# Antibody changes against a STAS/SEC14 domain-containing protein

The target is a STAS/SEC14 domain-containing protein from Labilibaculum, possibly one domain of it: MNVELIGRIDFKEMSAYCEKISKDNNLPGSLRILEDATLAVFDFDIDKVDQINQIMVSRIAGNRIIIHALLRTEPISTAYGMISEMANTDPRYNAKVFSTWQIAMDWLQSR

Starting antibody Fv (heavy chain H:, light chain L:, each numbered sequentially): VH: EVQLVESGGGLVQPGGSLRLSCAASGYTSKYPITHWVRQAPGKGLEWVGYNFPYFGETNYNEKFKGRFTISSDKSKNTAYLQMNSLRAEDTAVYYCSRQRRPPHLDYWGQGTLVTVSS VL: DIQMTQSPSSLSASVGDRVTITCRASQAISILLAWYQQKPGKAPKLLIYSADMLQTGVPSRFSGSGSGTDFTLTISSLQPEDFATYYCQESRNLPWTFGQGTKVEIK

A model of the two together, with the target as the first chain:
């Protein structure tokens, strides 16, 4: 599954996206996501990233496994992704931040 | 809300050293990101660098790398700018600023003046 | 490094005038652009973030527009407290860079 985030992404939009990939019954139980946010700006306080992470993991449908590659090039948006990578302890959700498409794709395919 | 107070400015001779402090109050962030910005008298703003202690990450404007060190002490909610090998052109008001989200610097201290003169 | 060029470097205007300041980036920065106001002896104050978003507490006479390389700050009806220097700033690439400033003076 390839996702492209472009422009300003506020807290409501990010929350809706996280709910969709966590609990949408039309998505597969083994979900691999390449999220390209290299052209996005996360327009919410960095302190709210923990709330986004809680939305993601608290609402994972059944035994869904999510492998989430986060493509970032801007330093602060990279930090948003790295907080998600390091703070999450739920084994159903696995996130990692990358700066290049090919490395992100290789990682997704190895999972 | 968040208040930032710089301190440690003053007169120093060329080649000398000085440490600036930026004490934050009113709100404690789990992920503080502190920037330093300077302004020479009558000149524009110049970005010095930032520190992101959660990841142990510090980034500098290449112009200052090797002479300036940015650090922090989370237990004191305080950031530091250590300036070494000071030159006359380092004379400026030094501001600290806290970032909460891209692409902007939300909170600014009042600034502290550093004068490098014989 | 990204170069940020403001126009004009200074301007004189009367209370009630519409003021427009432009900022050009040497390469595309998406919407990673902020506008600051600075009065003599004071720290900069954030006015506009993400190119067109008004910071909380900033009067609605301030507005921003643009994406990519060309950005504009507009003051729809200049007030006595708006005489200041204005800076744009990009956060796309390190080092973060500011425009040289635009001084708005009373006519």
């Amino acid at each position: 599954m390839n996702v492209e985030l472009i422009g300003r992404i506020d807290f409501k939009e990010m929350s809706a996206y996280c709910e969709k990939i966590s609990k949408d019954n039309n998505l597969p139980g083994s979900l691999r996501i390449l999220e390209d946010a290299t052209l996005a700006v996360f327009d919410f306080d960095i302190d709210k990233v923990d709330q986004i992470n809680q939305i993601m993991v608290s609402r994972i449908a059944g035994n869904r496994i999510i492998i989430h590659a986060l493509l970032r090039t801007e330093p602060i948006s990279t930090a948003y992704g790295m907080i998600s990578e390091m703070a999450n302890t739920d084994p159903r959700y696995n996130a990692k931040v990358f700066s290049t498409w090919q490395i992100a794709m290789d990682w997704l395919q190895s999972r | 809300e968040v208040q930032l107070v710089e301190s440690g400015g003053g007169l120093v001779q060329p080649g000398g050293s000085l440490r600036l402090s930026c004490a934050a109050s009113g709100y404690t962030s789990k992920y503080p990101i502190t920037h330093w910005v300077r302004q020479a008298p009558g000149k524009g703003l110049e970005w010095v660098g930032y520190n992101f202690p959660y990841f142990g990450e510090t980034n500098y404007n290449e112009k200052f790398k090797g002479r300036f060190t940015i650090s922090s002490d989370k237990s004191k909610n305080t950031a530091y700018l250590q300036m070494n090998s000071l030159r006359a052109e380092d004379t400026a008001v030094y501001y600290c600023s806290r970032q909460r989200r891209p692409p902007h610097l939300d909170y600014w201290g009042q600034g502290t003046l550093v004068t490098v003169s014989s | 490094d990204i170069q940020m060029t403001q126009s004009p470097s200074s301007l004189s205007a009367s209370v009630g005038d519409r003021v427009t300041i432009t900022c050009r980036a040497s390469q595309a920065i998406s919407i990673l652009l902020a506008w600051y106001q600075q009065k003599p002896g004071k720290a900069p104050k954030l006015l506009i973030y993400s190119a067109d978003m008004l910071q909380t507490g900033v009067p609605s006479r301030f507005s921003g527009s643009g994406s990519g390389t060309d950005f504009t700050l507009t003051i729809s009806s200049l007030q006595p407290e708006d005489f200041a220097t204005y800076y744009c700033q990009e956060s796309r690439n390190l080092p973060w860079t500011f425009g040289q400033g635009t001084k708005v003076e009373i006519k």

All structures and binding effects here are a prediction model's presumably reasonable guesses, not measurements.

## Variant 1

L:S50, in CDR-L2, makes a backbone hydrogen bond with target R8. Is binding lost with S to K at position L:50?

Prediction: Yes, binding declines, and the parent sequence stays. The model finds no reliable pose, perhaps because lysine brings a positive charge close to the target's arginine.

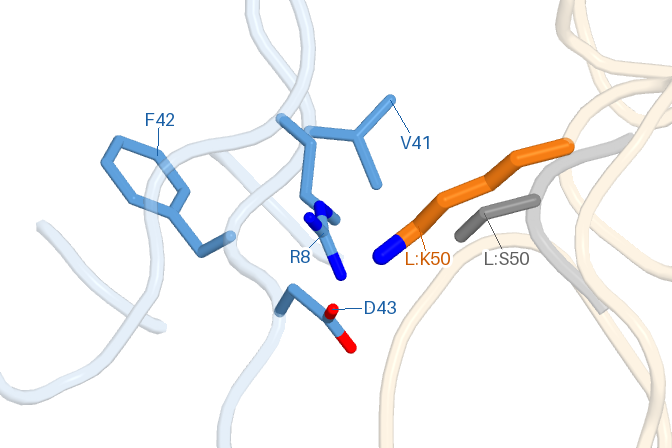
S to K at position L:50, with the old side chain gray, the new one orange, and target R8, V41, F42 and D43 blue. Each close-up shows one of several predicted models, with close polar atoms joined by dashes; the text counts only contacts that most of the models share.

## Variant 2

● ● ●

How to complete this task:
Every line of the data should be transcribed exactly. Omit the images.

Solution to the exercise:
# Antibody changes against a STAS/SEC14 domain-containing protein

The target is a STAS/SEC14 domain-containing protein from Labilibaculum, possibly one domain of it: MNVELIGRIDFKEMSAYCEKISKDNNLPGSLRILEDATLAVFDFDIDKVDQINQIMVSRIAGNRIIIHALLRTEPISTAYGMISEMANTDPRYNAKVFSTWQIAMDWLQSR

Starting antibody Fv (heavy chain H:, light chain L:, each numbered sequentially): VH: EVQLVESGGGLVQPGGSLRLSCAASGYTSKYPITHWVRQAPGKGLEWVGYNFPYFGETNYNEKFKGRFTISSDKSKNTAYLQMNSLRAEDTAVYYCSRQRRPPHLDYWGQGTLVTVSS VL: DIQMTQSPSSLSASVGDRVTITCRASQAISILLAWYQQKPGKAPKLLIYSADMLQTGVPSRFSGSGSGTDFTLTISSLQPEDFATYYCQESRNLPWTFGQGTKVEIK

A model of the two together, with the target as the first chain:
């Protein structure tokens, strides 16, 4: 599954996206996501990233496994992704931040 | 809300050293990101660098790398700018600023003046 | 490094005038652009973030527009407290860079 985030992404939009990939019954139980946010700006306080992470993991449908590659090039948006990578302890959700498409794709395919 | 107070400015001779402090109050962030910005008298703003202690990450404007060190002490909610090998052109008001989200610097201290003169 | 060029470097205007300041980036920065106001002896104050978003507490006479390389700050009806220097700033690439400033003076 390839996702492209472009422009300003506020807290409501990010929350809706996280709910969709966590609990949408039309998505597969083994979900691999390449999220390209290299052209996005996360327009919410960095302190709210923990709330986004809680939305993601608290609402994972059944035994869904999510492998989430986060493509970032801007330093602060990279930090948003790295907080998600390091703070999450739920084994159903696995996130990692990358700066290049090919490395992100290789990682997704190895999972 | 968040208040930032710089301190440690003053007169120093060329080649000398000085440490600036930026004490934050009113709100404690789990992920503080502190920037330093300077302004020479009558000149524009110049970005010095930032520190992101959660990841142990510090980034500098290449112009200052090797002479300036940015650090922090989370237990004191305080950031530091250590300036070494000071030159006359380092004379400026030094501001600290806290970032909460891209692409902007939300909170600014009042600034502290550093004068490098014989 | 990204170069940020403001126009004009200074301007004189009367209370009630519409003021427009432009900022050009040497390469595309998406919407990673902020506008600051600075009065003599004071720290900069954030006015506009993400190119067109008004910071909380900033009067609605301030507005921003643009994406990519060309950005504009507009003051729809200049007030006595708006005489200041204005800076744009990009956060796309390190080092973060500011425009040289635009001084708005009373006519």
């Amino acid at each position: 599954m390839n996702v492209e985030l472009i422009g300003r992404i506020d807290f409501k939009e990010m929350s809706a996206y996280c709910e969709k990939i966590s609990k949408d019954n039309n998505l597969p139980g083994s979900l691999r996501i390449l999220e390209d946010a290299t052209l996005a700006v996360f327009d919410f306080d960095i302190d709210k990233v923990d709330q986004i992470n809680q939305i993601m993991v608290s609402r994972i449908a059944g035994n869904r496994i999510i492998i989430h590659a986060l493509l970032r090039t801007e330093p602060i948006s990279t930090a948003y992704g790295m907080i998600s990578e390091m703070a999450n302890t739920d084994p159903r959700y696995n996130a990692k931040v990358f700066s290049t498409w090919q490395i992100a794709m290789d990682w997704l395919q190895s999972r | 809300e968040v208040q930032l107070v710089e301190s440690g400015g003053g007169l120093v001779q060329p080649g000398g050293s000085l440490r600036l402090s930026c004490a934050a109050s009113g709100y404690t962030s789990k992920y503080p990101i502190t920037h330093w910005v300077r302004q020479a008298p009558g000149k524009g703003l110049e970005w010095v660098g930032y520190n992101f202690p959660y990841f142990g990450e510090t980034n500098y404007n290449e112009k200052f790398k090797g002479r300036f060190t940015i650090s922090s002490d989370k237990s004191k909610n305080t950031a530091y700018l250590q300036m070494n090998s000071l030159r006359a052109e380092d004379t400026a008001v030094y501001y600290c600023s806290r970032q909460r989200r891209p692409p902007h610097l939300d909170y600014w201290g009042q600034g502290t003046l550093v004068t490098v003169s014989s | 490094d990204i170069q940020m060029t403001q126009s004009p470097s200074s301007l004189s205007a009367s209370v009630g005038d519409r003021v427009t300041i432009t900022c050009r980036a040497s390469q595309a920065i998406s919407i990673l652009l902020a506008w600051y106001q600075q009065k003599p002896g004071k720290a900069p104050k954030l006015l506009i973030y993400s190119a067109d978003m008004l910071q909380t507490g900033v009067p609605s006479r301030f507005s921003g527009s643009g994406s990519g390389t060309d950005f504009t700050l507009t003051i729809s009806s200049l007030q006595p407290e708006d005489f200041a220097t204005y800076y744009c700033q990009e956060s796309r690439n390190l080092p973060w860079t500011f425009g040289q400033g635009t001084k708005v003076e009373i006519k």

All structures and binding effects here are a prediction model's presumably reasonable guesses, not measurements.

## Variant 1

L:S50, in CDR-L2, makes a backbone hydrogen bond with target R8. Is binding lost with S to K at position L:50?

Prediction: Yes, binding declines, and the parent sequence stays. The model finds no reliable pose, perhaps because lysine brings a positive charge close to the target's arginine.

S to K at position L:50, with the old side chain gray, the new one orange, and target R8, V41, F42 and D43 blue. Each close-up shows one of several predicted models, with close polar atoms joined by dashes; the text counts only contacts that most of the models share.

## Variant 2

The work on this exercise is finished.